### [Exercise description]
In the entries below, which lines run from the one with "Prediction: Yes, severely." through the one with "Is HC p.Glu102Asp"? Repeat exactly those, both included, and no pictures.

(Provided records begins)

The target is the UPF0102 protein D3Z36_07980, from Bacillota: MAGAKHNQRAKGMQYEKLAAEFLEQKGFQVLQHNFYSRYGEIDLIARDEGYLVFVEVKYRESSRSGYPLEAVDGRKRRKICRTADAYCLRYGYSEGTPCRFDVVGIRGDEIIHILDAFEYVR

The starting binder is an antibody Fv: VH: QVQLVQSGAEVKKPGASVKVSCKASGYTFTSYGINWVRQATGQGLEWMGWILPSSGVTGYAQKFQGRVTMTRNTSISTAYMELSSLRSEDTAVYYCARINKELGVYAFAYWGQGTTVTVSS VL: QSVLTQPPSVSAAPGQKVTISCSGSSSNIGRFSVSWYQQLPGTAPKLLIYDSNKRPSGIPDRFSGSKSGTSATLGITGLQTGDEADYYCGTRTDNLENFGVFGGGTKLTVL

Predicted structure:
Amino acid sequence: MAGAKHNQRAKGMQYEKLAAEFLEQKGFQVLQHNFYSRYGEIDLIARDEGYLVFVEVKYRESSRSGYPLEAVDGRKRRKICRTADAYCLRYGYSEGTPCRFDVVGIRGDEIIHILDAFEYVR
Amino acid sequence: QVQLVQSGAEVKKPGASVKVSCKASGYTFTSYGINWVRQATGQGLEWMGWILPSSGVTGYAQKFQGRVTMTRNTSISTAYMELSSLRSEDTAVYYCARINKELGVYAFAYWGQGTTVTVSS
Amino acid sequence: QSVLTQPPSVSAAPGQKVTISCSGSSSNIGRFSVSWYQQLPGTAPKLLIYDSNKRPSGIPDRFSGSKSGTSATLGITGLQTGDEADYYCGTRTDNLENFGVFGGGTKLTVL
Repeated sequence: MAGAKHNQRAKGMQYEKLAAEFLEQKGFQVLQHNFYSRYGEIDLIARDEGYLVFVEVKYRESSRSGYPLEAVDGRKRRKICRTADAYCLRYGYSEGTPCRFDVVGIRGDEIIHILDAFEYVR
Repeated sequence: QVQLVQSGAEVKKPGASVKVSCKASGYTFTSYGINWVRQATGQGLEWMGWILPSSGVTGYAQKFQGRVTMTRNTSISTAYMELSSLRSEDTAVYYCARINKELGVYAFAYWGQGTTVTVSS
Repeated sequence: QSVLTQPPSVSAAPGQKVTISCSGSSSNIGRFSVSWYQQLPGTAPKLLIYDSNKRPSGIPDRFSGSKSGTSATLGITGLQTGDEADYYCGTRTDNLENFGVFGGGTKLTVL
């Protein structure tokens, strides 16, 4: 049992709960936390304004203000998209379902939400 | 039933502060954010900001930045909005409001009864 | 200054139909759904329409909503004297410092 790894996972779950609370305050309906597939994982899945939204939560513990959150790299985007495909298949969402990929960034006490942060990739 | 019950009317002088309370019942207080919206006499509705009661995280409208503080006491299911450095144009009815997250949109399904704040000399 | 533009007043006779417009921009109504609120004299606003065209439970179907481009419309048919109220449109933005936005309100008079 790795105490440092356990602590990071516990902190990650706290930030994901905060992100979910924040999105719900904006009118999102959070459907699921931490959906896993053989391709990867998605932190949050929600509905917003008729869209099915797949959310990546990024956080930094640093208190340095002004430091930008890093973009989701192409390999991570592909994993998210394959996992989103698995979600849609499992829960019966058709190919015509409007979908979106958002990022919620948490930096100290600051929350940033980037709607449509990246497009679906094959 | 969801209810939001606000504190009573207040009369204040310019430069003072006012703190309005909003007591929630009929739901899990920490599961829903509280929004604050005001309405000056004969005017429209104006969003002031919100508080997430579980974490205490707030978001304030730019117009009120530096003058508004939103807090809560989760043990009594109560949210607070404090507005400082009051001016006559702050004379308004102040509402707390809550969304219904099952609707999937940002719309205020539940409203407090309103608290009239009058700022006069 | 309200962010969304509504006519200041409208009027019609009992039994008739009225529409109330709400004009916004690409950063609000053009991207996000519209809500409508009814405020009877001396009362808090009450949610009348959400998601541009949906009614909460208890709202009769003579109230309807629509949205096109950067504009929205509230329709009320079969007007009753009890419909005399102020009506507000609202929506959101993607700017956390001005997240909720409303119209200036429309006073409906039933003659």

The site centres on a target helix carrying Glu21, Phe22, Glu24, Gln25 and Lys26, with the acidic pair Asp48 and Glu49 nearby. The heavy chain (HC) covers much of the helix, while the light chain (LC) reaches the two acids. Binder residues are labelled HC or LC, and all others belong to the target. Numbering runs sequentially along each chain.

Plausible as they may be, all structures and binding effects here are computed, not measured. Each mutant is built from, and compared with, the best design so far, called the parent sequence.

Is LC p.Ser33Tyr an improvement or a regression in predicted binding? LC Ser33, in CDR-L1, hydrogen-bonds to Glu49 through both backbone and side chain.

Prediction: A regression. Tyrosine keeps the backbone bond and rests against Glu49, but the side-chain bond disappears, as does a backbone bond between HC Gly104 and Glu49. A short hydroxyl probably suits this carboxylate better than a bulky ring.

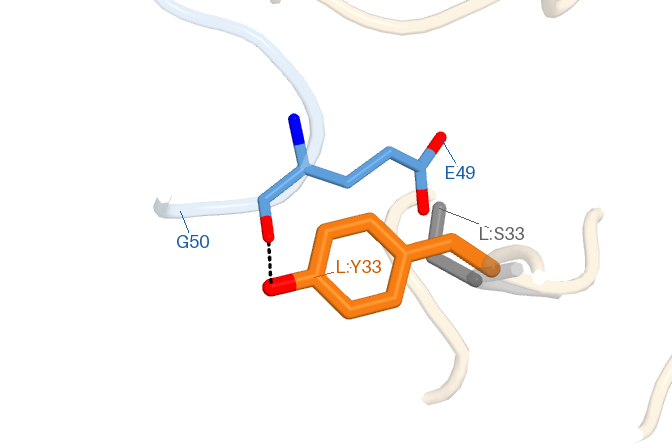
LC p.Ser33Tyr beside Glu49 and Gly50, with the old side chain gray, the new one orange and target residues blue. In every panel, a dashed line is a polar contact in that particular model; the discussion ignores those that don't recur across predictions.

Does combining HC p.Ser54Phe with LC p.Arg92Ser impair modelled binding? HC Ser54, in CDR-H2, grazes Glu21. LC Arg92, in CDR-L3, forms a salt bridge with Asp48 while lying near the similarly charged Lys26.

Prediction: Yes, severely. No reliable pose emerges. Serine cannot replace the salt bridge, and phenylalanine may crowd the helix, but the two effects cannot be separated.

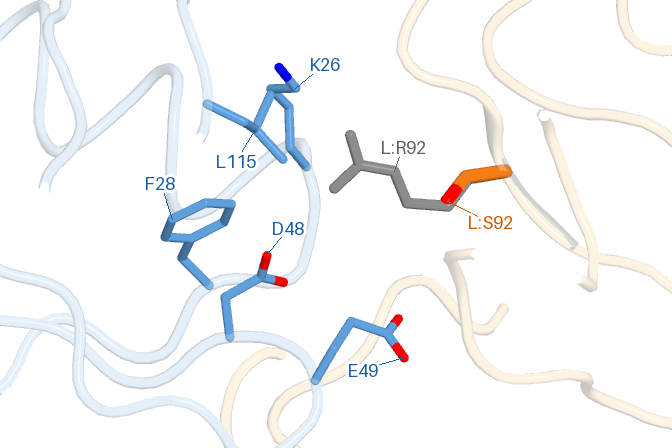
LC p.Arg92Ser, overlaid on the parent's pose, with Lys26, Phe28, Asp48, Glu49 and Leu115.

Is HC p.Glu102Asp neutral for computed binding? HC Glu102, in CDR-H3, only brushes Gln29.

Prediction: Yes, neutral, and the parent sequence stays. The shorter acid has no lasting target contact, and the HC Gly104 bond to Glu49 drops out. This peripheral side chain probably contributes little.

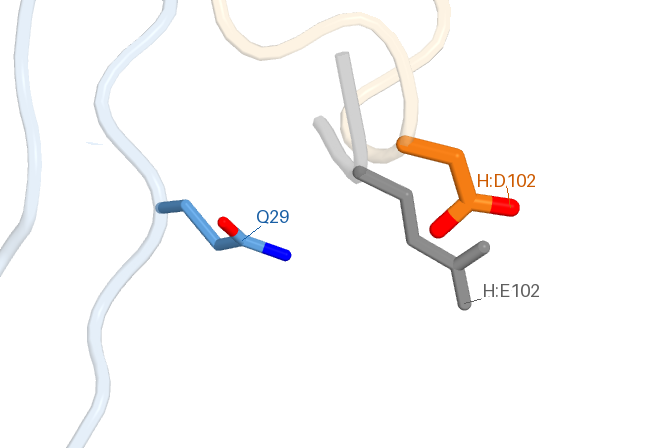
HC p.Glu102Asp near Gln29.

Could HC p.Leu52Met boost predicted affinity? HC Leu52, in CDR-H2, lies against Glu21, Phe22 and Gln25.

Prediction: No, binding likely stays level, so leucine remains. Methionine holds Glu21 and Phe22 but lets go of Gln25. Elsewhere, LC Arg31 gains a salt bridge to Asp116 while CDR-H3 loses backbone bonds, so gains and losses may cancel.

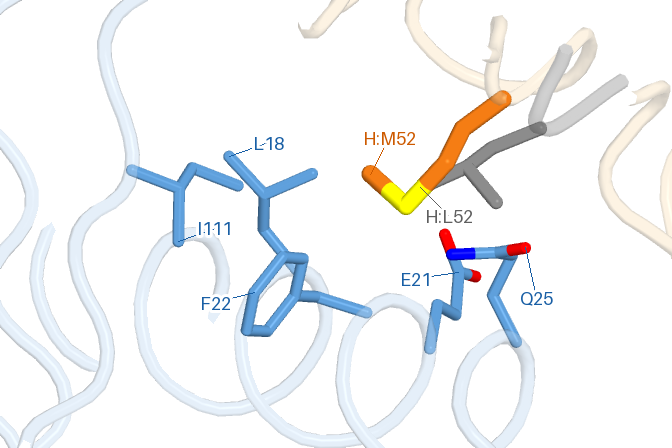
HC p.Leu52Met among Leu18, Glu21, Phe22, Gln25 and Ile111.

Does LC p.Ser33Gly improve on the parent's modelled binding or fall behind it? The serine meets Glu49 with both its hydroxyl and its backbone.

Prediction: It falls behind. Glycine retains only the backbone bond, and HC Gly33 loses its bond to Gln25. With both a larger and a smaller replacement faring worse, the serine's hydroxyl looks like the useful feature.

(Provided records ends)

### [Exercise result]
Prediction: Yes, severely. No reliable pose emerges. Serine cannot replace the salt bridge, and phenylalanine may crowd the helix, but the two effects cannot be separated.

LC p.Arg92Ser, overlaid on the parent's pose, with Lys26, Phe28, Asp48, Glu49 and Leu115.

Is HC p.Glu102Asp neutral for computed binding? HC Glu102, in CDR-H3, only brushes Gln29.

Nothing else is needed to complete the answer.